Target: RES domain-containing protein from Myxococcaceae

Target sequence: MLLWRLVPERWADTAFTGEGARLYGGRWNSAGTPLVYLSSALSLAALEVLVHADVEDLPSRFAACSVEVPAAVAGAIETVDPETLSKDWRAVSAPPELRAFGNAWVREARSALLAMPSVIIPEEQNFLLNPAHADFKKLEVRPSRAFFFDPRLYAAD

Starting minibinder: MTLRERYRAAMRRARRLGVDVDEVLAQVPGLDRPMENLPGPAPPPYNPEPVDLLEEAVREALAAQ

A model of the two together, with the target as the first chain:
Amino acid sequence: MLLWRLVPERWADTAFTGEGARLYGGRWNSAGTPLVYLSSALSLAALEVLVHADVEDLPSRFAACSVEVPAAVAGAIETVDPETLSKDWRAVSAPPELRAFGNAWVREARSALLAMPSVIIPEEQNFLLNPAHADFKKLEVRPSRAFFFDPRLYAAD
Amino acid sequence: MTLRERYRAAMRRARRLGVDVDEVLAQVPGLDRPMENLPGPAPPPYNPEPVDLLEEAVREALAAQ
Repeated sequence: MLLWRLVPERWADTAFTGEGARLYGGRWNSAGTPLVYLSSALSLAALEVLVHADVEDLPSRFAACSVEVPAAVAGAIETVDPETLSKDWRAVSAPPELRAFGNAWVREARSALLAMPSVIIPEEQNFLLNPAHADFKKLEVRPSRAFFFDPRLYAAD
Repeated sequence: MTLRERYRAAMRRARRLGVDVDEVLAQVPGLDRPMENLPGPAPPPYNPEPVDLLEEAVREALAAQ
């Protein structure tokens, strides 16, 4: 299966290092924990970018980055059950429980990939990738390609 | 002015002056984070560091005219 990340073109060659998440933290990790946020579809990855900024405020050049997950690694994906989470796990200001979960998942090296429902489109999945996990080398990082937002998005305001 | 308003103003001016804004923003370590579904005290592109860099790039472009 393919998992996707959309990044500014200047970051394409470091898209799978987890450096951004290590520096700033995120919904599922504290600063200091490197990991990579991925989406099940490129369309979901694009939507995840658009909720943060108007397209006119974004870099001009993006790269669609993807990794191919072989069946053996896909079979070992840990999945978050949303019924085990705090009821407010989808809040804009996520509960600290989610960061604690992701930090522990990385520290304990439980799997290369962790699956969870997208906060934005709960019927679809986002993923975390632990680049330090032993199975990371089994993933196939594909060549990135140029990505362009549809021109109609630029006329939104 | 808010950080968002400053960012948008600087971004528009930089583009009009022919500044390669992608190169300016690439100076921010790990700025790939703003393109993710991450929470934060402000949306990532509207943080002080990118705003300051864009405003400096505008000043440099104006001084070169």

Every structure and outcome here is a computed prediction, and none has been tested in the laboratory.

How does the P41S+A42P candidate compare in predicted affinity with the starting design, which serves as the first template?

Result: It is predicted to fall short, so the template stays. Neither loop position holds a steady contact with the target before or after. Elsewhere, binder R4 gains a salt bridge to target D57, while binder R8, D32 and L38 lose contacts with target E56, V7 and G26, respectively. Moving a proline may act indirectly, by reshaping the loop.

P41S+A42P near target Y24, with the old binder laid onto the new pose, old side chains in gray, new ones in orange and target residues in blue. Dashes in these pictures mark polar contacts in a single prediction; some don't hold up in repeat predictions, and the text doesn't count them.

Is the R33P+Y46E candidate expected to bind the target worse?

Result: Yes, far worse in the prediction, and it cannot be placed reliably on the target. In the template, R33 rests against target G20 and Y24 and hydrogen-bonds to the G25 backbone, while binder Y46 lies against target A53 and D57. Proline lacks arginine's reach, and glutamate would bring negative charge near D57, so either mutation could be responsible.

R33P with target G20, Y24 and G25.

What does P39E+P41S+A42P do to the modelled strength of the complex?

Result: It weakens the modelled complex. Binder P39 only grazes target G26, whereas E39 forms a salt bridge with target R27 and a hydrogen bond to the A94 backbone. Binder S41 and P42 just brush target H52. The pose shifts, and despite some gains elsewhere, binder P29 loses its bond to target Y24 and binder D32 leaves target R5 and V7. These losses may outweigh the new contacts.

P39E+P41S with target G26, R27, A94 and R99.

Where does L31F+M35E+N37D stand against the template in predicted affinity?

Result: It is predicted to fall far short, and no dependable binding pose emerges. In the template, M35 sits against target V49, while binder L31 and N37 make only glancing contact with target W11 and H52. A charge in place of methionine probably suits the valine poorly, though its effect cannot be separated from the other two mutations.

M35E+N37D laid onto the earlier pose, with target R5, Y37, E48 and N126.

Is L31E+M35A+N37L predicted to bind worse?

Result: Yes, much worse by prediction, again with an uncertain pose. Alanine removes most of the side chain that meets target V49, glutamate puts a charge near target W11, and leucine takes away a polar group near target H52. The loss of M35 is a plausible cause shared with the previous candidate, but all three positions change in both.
::::
From the line holding "P39E+P41S with target G26, R27, A94 and R99." to the final line of the data, repeat every line exactly. Leave out all the rest.

> _TASK ANSWER_
P39E+P41S with target G26, R27, A94 and R99.

Where does L31F+M35E+N37D stand against the template in predicted affinity?

Result: It is predicted to fall far short, and no dependable binding pose emerges. In the template, M35 sits against target V49, while binder L31 and N37 make only glancing contact with target W11 and H52. A charge in place of methionine probably suits the valine poorly, though its effect cannot be separated from the other two mutations.

M35E+N37D laid onto the earlier pose, with target R5, Y37, E48 and N126.

Is L31E+M35A+N37L predicted to bind worse?

Result: Yes, much worse by prediction, again with an uncertain pose. Alanine removes most of the side chain that meets target V49, glutamate puts a charge near target W11, and leucine takes away a polar group near target H52. The loss of M35 is a plausible cause shared with the previous candidate, but all three positions change in both.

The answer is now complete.